╭──

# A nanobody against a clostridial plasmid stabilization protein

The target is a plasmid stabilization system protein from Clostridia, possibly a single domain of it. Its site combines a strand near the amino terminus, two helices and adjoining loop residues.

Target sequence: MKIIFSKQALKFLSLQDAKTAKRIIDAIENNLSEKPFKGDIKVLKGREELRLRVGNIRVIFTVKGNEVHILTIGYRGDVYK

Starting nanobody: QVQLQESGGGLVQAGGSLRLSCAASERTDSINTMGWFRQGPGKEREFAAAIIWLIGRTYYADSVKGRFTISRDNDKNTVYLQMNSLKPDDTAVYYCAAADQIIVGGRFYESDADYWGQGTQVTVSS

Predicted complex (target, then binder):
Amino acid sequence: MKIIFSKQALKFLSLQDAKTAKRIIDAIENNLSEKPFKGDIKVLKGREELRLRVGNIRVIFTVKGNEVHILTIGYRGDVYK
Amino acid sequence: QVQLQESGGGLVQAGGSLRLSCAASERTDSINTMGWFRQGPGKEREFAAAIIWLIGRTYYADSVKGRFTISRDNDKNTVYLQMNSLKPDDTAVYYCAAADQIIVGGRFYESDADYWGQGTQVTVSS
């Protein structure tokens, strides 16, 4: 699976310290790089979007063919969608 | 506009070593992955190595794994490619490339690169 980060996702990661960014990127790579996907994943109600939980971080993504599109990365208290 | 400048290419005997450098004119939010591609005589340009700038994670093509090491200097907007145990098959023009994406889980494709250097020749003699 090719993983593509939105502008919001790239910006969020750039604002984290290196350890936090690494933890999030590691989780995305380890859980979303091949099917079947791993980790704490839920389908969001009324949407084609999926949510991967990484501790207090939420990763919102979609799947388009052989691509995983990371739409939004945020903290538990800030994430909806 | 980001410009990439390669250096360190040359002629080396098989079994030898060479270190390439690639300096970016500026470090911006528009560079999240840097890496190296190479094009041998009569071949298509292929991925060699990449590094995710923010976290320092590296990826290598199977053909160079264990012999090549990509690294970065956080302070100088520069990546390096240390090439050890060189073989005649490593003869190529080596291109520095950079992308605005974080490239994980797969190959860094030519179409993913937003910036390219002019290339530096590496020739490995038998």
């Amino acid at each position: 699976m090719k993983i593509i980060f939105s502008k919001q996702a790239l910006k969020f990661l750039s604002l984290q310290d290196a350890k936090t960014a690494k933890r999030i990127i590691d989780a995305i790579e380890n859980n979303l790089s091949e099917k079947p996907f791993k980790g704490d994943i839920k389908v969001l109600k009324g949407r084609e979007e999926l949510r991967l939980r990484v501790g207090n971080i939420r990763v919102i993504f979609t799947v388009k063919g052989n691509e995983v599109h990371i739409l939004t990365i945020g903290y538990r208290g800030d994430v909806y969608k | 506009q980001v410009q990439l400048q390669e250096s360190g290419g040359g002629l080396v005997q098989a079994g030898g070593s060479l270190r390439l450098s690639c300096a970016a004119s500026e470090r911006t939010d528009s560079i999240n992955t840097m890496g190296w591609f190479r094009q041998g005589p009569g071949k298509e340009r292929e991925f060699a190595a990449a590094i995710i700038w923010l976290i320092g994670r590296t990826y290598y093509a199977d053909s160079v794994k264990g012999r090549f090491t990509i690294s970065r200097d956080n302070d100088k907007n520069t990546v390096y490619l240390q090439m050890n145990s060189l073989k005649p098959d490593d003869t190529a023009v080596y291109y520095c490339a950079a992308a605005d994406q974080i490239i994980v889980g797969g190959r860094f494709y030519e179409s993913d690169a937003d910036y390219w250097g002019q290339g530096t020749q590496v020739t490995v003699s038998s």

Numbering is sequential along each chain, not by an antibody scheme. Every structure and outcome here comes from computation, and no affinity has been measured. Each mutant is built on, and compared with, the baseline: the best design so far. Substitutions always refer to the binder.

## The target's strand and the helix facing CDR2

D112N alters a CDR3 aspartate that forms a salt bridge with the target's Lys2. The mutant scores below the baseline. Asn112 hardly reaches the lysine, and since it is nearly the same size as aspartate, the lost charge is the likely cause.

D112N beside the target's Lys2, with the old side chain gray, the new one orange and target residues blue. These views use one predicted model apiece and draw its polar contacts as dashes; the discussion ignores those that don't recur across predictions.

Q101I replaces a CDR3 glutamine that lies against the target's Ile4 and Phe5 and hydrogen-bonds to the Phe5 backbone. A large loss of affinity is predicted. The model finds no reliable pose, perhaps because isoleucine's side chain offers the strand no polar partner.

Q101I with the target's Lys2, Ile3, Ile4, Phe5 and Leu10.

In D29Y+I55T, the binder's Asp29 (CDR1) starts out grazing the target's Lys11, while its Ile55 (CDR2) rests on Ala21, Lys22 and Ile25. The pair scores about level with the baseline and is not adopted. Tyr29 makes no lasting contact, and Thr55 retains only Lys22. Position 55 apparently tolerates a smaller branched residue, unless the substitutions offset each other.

╰──

» **PROBLEM**
Within the data above, the span starting at the line containing "Numbering is sequential" and ending at the line containing "## The target's" is to be retyped exactly, with no other lines.

» **RESPONSE FOR THIS EXERCISE**
Numbering is sequential along each chain, not by an antibody scheme. Every structure and outcome here comes from computation, and no affinity has been measured. Each mutant is built on, and compared with, the baseline: the best design so far. Substitutions always refer to the binder.

## The target's strand and the helix facing CDR2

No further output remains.